Of course, resets usually are, aren’t they?

Learning Spanish was much harder than I thought it would be. I actually thought I’d walk out the door after my first class with my mind buzzing with the beauty of a new language and singing sentences. I don’t know why…perhaps because I’m a writer and love languages and I thought they would love me back? At any rate, I really had to stretch myself because it was like the instructor was speaking a whole nother language or something. Actually, he was, because that’s the entire point of an immersion class–you have no idea what anyone is saying and you feel like you’ve landed on an alien planet. Seriously, there were times when it almost made me cry.  I also had to deal with the fact that my teacher friend—who is also fluent in French—picked it up and retained it much faster than I did. It was a good thing because we were able to study together, but it was still surprising and a little frustrating. It didn’t help that my Spanish teacher was incredibly disorganized. While I liked him and his teaching style in the classroom, the disorganization created a lot of unnecessary frustration. And when you’re disorganized in two different languages… OMG. The experience made me realize that I needed to focus more on the process and less on the end result. While I purport to live that way, learning Spanish really drove it home for me. Lesson learned.

Before I knew I’d have an entirely new job, I did what I usually do in the summer and set up some freelance workshop gigs at my local libraries and such. While the kids were great, I had two different disasters, (of my own making) that I had to work around. The presentations took up a ton of time and my hubby had to drive me to two of them because I don’t drive in some parts of Portland. (Mild driving phobia.) Add that to redoing my office, trying to learn my job before school started, the shit show that is our government, and I was more stressed than relaxed. Seriously, the most carefree I felt I all summer was when I was sitting in the middle of Little Lava Lake in a borrowed inflatable kayak with an icy cold beer. (An experience which actually ignited a new passion. The kayaking, not the beer, though I’m pretty passionate about beer, too.)

As the summer of reset closes, I’m coming to grips with both the successes and the challenges.

Challenges

  • I’m not running
  • I’m not ten pounds lighter
  • I didn’t write a proposal for a new book.
  • I didn’t meditate enough.
  • I didn’t declutter my whole house.
  • I had some startling friendship issues.

Successes

  • I found a new passion and my husband and I will be purchasing kayaks and learning to float together.
  • I’m well on my way to speaking another language…a bucket list item.
  • I grew my editing business and added a coaching component.
  • I’m learning my new job and loving it.
  • My husband I have started doing resistance activities together.
  • I finished revisions on a novel that’s the best work I’ve ever done and my agent went out with it.
  • We’re almost finished with cleaning out, decluttering and reorganizing the garage.
  • I am eight credits closer to having a degree.
  • I have a beautiful work office that’s already filled with the memories of my husband and myself working together, laughing together and overcoming obstacles…together.

As I reflect back on this past summer, a few things really strike me…my husband and I, for whatever reason, are growing toward one another again.
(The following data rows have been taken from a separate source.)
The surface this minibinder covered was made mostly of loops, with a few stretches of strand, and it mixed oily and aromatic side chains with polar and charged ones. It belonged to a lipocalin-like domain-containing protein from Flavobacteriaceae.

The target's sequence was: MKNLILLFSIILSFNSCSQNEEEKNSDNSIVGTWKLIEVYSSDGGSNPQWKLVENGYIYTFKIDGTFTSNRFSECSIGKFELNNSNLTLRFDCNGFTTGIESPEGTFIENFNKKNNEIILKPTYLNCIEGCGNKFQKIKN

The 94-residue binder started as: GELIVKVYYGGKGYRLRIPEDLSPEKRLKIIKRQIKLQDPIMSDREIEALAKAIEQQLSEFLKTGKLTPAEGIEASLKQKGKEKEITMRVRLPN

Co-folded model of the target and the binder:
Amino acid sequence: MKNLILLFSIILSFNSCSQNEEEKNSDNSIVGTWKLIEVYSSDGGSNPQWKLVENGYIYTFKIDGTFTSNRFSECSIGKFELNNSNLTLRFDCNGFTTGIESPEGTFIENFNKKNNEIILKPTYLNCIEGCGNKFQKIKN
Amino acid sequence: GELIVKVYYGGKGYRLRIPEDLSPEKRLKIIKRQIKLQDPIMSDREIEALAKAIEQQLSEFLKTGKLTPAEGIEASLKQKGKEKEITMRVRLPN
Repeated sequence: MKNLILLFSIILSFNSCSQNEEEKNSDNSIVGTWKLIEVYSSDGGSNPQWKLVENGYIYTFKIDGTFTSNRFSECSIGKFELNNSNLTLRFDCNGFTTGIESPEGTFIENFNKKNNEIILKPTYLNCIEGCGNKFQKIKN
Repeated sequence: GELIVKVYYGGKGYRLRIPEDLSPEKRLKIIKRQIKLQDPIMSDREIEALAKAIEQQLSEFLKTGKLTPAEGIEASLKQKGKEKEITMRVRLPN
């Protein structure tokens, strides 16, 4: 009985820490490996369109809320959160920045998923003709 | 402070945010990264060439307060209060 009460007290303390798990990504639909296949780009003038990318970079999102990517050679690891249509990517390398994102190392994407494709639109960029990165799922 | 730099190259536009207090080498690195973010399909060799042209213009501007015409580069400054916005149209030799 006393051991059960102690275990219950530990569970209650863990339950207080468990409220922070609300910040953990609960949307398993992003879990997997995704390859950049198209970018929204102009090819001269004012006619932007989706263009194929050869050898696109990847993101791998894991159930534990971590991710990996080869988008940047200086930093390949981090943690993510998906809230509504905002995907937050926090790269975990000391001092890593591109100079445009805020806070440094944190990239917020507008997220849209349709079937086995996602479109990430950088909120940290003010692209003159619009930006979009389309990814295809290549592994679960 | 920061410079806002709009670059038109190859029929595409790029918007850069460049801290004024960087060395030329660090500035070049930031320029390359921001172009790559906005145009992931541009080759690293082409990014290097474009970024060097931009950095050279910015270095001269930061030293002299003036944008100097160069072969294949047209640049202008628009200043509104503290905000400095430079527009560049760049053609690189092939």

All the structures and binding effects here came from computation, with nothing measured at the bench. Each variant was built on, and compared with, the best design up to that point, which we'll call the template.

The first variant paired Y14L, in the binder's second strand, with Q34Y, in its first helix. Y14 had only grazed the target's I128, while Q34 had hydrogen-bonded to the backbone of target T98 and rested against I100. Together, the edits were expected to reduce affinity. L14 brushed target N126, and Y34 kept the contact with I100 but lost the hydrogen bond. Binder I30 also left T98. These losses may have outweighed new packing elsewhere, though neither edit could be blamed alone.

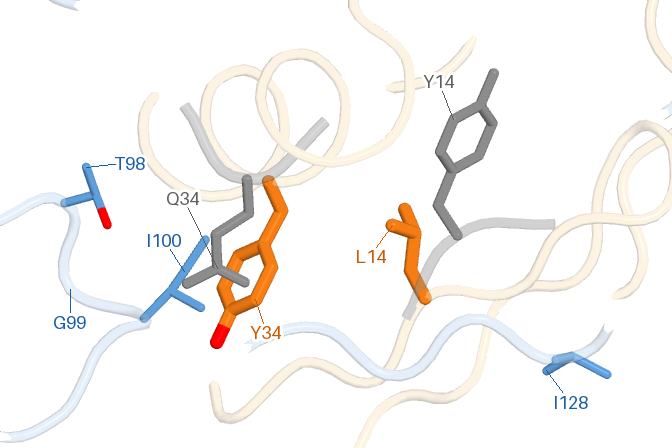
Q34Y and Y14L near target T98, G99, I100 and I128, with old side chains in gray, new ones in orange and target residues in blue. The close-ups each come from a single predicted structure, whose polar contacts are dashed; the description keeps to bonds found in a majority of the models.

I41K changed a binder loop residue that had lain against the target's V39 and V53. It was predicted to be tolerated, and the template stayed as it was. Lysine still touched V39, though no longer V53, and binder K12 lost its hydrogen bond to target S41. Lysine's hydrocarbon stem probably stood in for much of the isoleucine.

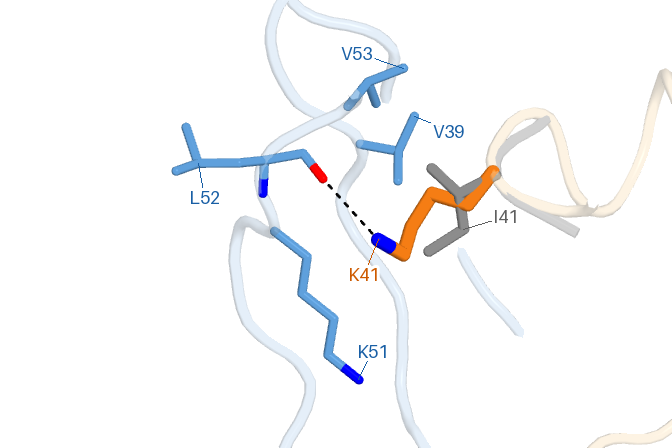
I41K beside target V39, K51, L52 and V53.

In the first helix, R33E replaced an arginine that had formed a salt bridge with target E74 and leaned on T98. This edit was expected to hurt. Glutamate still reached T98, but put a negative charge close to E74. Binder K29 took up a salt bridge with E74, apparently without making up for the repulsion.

Not that we’ve ever had more difficulties than any other  long term relationship, but we’ve re-prioritized our time together. With this commitment comes the surprising revelation that there are a few outside relationships that just aren’t, for a myriad of reasons, sustainable any more. And that’s okay.

I’ve also learned more about setting goals for myself and being okay with not reaching them. I can always make them anew. In fact, I’ve learned that reset is infinite and can happen all the time.

In other words, I’m now in the autumn of reset and the reset is good.